Brugh!
Sebelum sempat wanita putus asa itu melompat, tiba-tiba seseorang datang dari arah belakang segera menariknya hingga terjatuh masuk ke dalam kamar. Masih dengan air mata yang mengalir deras, Belia segera menoleh ke belakang melihat siapa laki-laki baru saja menghentikan tindakannya yang ingin bunuh diri. Kedua netranya bertemu dengan tatapan dingin Elvan. "Perbuatan paling bodoh, adalah perbuatan bunuh diri yang akan merugikan dirimu sendiri." Elvan melepas tubuh lemah Belia ingin kembali berdiri mengambil ponselnya yang tertinggal di kamar hotel. Beruntung pria itu terlupa membawa ponselnya, kalau tidak, Belia pasti sudah mati terjatuh dari jendela. Belum sempat Elvan berdiri, Belia langsung menarik kerah bajunya, "Ini semua gara-gara kamu! Kamu yang sudah menghancurkan hidupku! Kamu yang sudah merampas kebahagiaan ku! Kamu! Semua gara-gara kamu!" pekik Belia menatap Elvan dengan tatapan penuh kebencian, air mata semakin deras membasahi kedua pipi. Pria itu diam membisu menatap dalam kedua mata Belia, terdiam tak menjawabnya. "Aku membencimu! Cam kan itu! Bahwa aku akan tetap membencimu sampai kapanpun! Argh!" Belia berteriak seperti orang gila mendorong Elvan yang sama sekali tidak bergerak di tempat. Elvan berdiri tanpa mengeluarkan sepatah katapun dari bibir merah pria itu. Ia mengambil ponsel miliknya, dan menelepon seseorang dengan suaranya yang dingin."Cepat kemari, dan bereskan wanita ini," itulah ucapannya sebelum menutup panggilan dan keluar dari kamar. Ia meninggalkan wanita yang menghabiskan malam bersamanya semalam.

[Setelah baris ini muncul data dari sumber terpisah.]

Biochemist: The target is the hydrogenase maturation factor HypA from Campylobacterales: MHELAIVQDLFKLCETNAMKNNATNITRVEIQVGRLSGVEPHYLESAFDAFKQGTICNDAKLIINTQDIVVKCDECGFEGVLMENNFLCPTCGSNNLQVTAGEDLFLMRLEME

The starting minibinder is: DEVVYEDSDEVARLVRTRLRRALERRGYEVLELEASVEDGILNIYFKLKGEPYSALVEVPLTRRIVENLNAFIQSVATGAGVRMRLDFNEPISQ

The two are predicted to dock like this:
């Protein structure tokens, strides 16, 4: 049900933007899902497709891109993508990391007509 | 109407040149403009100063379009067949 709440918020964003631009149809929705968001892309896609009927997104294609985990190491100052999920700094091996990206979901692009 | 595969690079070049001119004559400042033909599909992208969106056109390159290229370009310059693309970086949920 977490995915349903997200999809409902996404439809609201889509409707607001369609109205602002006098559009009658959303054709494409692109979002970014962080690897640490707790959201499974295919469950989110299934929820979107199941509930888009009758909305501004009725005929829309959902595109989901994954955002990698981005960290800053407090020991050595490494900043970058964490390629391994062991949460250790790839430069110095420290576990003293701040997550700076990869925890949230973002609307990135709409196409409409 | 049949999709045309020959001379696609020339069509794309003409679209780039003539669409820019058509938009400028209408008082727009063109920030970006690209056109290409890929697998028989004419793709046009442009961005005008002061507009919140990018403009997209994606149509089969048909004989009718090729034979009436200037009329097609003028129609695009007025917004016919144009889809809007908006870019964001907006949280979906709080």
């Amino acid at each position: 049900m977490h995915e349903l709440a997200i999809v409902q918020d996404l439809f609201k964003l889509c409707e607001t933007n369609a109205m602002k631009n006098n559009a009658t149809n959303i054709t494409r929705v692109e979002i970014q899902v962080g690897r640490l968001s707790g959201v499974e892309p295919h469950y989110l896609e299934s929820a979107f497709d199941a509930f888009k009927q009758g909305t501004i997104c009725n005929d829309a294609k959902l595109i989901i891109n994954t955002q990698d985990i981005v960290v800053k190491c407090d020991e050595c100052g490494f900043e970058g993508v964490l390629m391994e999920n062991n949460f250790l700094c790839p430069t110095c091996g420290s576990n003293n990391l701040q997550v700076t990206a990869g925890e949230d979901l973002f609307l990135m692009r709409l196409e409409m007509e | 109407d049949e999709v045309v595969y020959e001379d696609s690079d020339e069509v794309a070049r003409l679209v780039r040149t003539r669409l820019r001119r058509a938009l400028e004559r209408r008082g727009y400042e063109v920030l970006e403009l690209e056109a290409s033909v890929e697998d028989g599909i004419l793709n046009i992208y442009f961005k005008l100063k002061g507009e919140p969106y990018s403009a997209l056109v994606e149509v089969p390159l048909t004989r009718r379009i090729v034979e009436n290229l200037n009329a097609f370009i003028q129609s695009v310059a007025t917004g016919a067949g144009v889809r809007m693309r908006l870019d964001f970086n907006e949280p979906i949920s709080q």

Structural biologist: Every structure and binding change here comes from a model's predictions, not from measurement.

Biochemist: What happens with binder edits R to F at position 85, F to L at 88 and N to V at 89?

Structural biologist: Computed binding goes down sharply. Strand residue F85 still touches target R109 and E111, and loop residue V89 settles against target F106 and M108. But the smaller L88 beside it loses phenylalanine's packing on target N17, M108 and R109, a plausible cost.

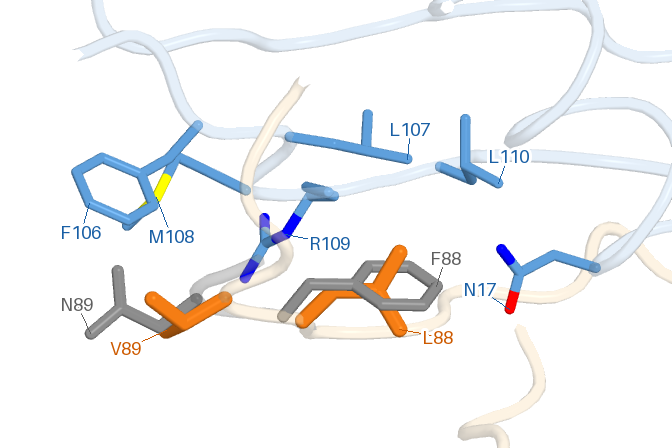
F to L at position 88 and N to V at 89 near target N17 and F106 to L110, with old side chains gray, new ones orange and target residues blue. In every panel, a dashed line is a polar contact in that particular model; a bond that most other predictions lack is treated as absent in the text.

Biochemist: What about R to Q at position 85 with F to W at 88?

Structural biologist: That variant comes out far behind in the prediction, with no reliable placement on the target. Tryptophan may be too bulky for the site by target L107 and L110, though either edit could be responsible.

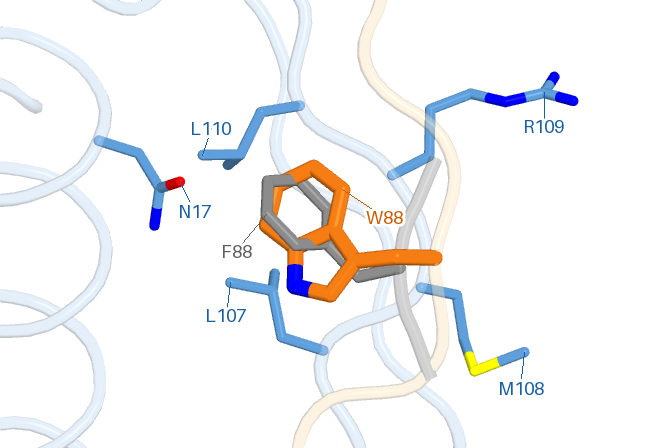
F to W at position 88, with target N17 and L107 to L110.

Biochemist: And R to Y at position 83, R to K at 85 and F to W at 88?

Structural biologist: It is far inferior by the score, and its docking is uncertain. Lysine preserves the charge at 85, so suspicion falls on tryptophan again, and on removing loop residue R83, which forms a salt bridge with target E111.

"""Entah bagaimana pada akhirnya Belia dijemput oleh dua orang pria besar berpakaian serba hitam. Walaupun tidak banyak bicara, dua pria itu menuntunnya dengan sopan menuju mobil.
Saat ditanya di mana rumahnya, Belia hanya menjawab nama salah satu daerah. Akhirnya, ia diturunkan di sebuah halte bus dalam keadaan pikiran kosong. Langkah kakinya gontai menuju rumahnya bersama sang kakak.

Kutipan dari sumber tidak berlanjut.